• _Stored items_
::::

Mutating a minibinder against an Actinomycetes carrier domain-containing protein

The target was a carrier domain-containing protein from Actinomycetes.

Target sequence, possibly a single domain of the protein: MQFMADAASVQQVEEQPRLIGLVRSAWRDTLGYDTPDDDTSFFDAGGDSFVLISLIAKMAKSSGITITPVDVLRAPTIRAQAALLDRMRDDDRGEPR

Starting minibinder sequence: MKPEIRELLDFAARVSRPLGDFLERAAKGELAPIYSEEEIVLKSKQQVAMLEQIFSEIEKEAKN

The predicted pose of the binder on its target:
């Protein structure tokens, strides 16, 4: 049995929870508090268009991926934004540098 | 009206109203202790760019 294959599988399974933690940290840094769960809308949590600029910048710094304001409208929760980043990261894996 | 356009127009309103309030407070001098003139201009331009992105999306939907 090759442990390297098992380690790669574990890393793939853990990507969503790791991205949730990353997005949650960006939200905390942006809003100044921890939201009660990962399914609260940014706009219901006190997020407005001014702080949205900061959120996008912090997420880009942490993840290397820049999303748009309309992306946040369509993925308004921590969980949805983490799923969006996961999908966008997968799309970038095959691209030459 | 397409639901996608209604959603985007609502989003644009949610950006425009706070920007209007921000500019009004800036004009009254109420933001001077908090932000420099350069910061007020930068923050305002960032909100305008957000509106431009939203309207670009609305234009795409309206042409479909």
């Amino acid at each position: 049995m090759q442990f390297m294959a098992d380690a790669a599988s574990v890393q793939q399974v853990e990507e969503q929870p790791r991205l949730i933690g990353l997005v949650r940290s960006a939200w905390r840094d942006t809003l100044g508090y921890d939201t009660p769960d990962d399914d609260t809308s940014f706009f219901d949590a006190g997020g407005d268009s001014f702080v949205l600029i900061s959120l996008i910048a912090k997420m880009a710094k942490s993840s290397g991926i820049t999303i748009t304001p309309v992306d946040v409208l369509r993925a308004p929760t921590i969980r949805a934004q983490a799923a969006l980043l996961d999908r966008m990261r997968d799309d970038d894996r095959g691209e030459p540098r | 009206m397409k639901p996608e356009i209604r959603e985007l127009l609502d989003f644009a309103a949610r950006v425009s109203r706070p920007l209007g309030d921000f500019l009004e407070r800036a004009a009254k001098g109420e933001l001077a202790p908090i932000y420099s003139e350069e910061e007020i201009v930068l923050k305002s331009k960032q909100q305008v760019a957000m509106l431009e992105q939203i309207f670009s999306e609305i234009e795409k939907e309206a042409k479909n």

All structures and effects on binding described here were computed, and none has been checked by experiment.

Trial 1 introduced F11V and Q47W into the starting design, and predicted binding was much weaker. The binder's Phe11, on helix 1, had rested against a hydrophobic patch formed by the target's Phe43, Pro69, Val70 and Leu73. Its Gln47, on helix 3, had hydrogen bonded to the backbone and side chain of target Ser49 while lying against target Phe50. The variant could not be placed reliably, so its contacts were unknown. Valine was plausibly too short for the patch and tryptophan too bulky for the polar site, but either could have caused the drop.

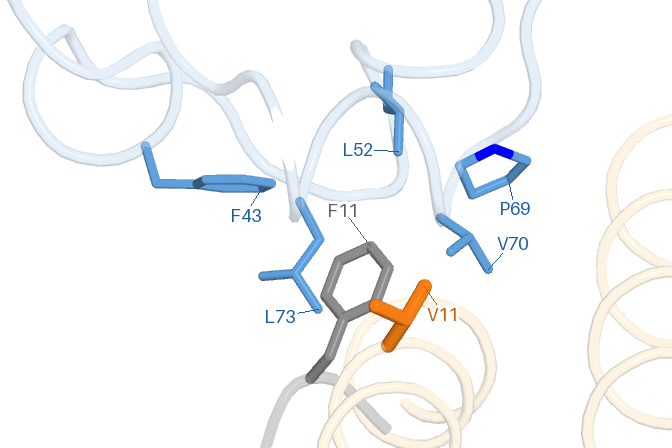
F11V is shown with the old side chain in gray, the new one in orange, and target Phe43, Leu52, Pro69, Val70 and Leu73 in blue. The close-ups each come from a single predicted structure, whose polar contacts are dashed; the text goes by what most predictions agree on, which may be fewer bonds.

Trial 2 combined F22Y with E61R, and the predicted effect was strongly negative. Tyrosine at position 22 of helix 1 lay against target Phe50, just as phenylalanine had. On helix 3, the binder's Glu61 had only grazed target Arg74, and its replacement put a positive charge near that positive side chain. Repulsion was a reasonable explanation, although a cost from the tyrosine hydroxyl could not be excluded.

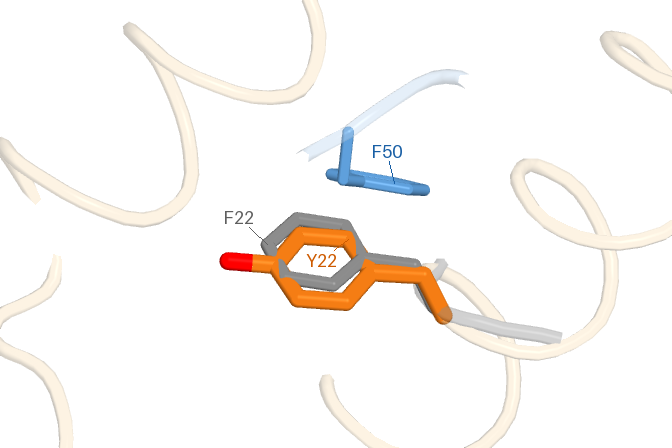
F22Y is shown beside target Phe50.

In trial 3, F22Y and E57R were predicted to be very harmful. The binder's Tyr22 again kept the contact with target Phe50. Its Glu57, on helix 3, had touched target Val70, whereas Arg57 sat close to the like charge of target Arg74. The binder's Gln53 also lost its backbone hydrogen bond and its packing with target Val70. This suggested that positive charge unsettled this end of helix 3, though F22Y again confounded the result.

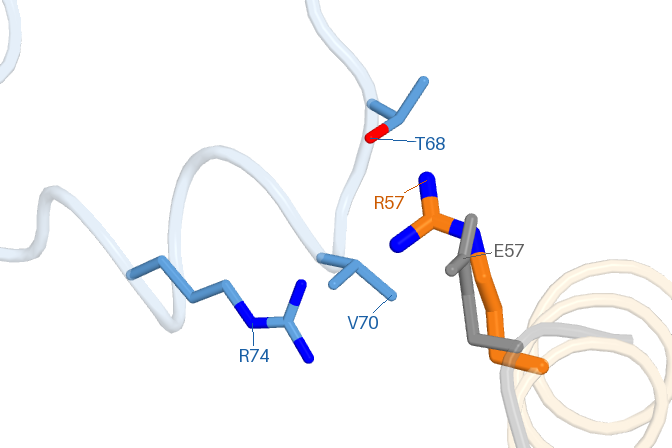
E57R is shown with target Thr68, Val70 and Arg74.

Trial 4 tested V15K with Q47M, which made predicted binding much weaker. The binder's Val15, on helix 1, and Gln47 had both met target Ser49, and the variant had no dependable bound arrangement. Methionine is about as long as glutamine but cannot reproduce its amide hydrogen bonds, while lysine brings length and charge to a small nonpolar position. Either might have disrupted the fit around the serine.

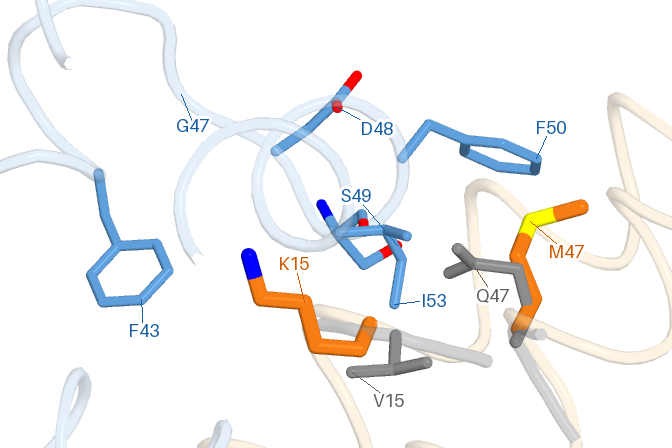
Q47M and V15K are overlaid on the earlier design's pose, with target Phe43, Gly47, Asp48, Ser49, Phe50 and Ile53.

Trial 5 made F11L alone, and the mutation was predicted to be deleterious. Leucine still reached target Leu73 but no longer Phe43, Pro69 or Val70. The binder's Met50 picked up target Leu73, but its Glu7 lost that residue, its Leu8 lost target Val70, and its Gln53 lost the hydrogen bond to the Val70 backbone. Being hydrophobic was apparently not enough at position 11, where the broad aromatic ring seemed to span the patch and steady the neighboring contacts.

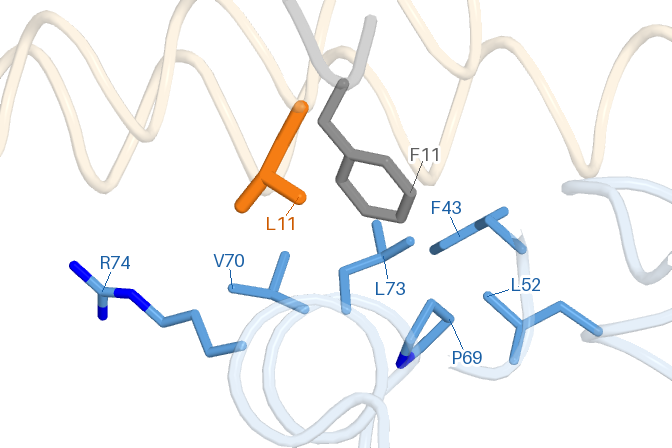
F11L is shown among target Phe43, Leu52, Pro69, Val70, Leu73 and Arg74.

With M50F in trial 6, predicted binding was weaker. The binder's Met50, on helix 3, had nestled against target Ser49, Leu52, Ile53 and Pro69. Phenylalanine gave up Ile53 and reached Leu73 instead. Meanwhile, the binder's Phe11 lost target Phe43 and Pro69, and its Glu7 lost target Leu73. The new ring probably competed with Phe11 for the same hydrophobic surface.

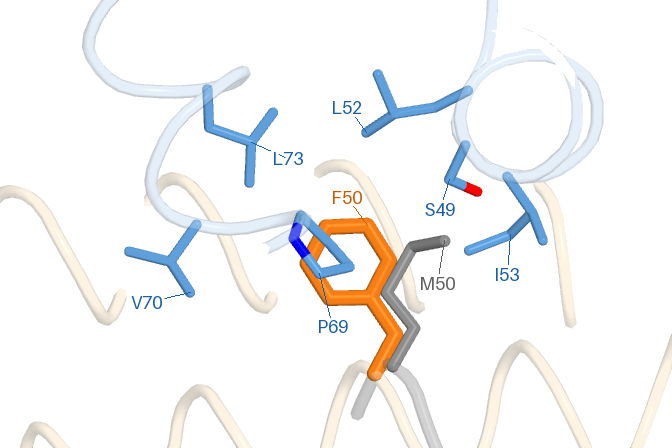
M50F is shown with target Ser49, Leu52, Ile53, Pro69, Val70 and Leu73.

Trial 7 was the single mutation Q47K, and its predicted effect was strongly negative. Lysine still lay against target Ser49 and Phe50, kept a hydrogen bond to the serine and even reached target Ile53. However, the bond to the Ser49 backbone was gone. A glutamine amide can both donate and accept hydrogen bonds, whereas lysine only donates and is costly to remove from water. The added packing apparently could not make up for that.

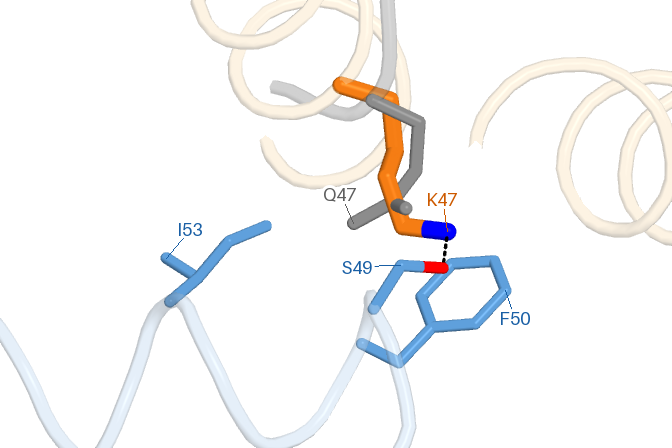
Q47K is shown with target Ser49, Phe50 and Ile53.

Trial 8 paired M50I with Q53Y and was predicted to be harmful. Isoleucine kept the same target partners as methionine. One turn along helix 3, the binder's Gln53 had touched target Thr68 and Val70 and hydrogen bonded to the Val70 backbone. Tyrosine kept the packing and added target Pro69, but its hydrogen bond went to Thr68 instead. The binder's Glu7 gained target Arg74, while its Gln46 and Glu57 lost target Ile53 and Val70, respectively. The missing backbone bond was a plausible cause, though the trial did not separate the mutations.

::::

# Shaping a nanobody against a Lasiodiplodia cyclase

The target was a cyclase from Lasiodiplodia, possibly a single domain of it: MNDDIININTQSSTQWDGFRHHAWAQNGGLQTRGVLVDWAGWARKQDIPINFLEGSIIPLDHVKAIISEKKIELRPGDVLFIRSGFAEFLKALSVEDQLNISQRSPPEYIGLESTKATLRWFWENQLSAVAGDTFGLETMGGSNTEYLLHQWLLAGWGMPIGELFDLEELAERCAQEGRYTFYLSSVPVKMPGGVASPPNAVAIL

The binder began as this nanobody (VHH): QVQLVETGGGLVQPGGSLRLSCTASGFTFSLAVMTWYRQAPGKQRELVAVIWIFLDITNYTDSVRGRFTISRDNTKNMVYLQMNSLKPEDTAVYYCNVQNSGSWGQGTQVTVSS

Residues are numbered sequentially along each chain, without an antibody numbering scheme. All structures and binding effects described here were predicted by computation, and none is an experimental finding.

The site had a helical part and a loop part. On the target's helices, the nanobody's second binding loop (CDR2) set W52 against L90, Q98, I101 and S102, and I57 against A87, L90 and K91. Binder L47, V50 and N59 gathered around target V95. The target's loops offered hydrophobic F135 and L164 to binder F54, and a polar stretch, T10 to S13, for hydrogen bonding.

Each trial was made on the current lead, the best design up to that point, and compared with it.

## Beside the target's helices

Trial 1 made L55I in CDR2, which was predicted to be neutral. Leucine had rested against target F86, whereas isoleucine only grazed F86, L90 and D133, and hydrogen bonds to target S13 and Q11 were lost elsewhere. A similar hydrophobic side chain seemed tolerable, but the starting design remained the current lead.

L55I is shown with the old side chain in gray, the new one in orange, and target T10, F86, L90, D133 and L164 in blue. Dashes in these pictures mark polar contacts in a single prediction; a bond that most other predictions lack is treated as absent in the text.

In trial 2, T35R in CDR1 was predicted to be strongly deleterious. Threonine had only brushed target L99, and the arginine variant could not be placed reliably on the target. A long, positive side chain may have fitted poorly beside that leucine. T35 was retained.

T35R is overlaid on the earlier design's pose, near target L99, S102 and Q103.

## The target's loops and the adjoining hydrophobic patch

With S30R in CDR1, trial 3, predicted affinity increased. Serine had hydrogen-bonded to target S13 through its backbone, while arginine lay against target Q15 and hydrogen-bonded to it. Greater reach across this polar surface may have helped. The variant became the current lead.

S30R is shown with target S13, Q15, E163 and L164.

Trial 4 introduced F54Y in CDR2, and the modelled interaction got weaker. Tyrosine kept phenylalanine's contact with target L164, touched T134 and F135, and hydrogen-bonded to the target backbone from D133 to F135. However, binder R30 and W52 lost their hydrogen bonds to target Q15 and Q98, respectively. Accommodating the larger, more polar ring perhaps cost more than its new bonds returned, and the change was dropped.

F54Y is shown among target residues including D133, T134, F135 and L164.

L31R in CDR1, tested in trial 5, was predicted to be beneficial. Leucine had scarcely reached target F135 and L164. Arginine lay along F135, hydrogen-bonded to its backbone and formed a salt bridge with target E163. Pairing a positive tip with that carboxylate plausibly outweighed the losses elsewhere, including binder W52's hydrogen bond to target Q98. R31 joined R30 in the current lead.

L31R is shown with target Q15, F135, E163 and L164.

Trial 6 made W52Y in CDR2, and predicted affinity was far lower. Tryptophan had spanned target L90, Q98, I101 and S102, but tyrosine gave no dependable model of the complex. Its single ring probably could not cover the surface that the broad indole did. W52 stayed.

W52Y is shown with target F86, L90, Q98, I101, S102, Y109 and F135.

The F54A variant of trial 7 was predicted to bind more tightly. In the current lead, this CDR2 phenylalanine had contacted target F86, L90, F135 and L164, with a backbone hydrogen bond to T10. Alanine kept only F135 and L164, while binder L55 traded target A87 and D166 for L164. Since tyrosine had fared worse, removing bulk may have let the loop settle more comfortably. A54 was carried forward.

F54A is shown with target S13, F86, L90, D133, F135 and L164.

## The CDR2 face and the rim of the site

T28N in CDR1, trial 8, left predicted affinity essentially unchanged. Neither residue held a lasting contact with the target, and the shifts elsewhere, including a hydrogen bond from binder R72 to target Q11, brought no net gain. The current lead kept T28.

::::

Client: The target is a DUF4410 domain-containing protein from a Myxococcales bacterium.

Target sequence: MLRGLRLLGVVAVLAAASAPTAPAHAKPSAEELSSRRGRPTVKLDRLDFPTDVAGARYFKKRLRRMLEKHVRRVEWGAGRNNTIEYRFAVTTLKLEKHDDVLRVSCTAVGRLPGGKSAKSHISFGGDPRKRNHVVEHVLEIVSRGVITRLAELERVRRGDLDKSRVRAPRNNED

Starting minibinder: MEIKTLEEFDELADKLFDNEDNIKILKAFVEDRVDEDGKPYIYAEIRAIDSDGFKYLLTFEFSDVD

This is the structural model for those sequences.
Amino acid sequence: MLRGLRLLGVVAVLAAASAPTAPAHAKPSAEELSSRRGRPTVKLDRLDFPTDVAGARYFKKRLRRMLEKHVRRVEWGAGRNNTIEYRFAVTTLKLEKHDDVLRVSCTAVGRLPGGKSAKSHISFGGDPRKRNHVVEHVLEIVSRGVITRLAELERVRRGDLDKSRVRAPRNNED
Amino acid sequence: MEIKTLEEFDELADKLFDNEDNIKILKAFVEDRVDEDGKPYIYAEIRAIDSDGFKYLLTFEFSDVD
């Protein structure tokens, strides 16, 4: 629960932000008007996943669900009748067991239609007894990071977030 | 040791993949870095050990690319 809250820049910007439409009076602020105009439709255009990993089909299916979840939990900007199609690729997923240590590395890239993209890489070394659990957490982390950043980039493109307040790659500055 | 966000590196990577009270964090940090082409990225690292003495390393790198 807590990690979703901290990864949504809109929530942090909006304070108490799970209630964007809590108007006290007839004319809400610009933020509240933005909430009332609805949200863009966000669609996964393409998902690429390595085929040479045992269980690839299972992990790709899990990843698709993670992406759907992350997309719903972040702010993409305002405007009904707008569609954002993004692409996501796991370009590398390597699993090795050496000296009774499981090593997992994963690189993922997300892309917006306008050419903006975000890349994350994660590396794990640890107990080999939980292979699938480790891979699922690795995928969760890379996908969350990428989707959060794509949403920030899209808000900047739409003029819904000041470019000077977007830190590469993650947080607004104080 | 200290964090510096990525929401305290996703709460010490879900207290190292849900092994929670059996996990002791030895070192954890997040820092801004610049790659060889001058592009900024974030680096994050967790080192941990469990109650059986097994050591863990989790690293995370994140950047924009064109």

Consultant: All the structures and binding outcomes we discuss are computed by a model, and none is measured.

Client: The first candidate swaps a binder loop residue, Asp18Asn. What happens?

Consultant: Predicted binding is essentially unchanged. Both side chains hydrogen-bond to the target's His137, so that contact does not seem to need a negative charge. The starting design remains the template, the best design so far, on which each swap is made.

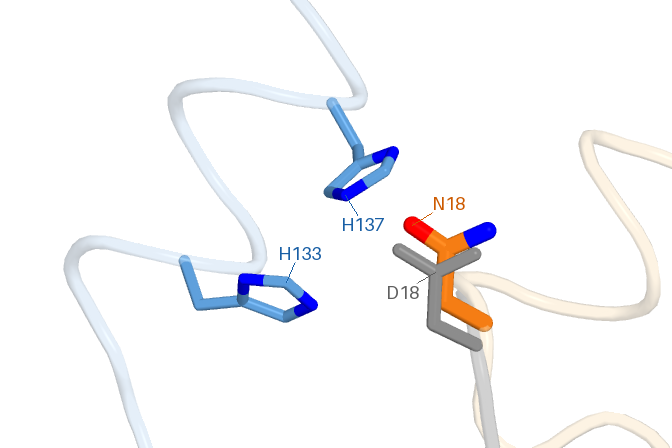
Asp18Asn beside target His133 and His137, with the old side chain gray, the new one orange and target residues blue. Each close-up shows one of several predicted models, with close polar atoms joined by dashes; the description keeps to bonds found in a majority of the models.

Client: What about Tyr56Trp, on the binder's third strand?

::::

• _Work to complete_
All that should be written out is the stretch of lines above between the one holding "The binder began" and the one holding "Residues are numbered", inclusive, exactly as given.

• _Written reply_
The binder began as this nanobody (VHH): QVQLVETGGGLVQPGGSLRLSCTASGFTFSLAVMTWYRQAPGKQRELVAVIWIFLDITNYTDSVRGRFTISRDNTKNMVYLQMNSLKPEDTAVYYCNVQNSGSWGQGTQVTVSS

Residues are numbered sequentially along each chain, without an antibody numbering scheme. All structures and binding effects described here were predicted by computation, and none is an experimental finding.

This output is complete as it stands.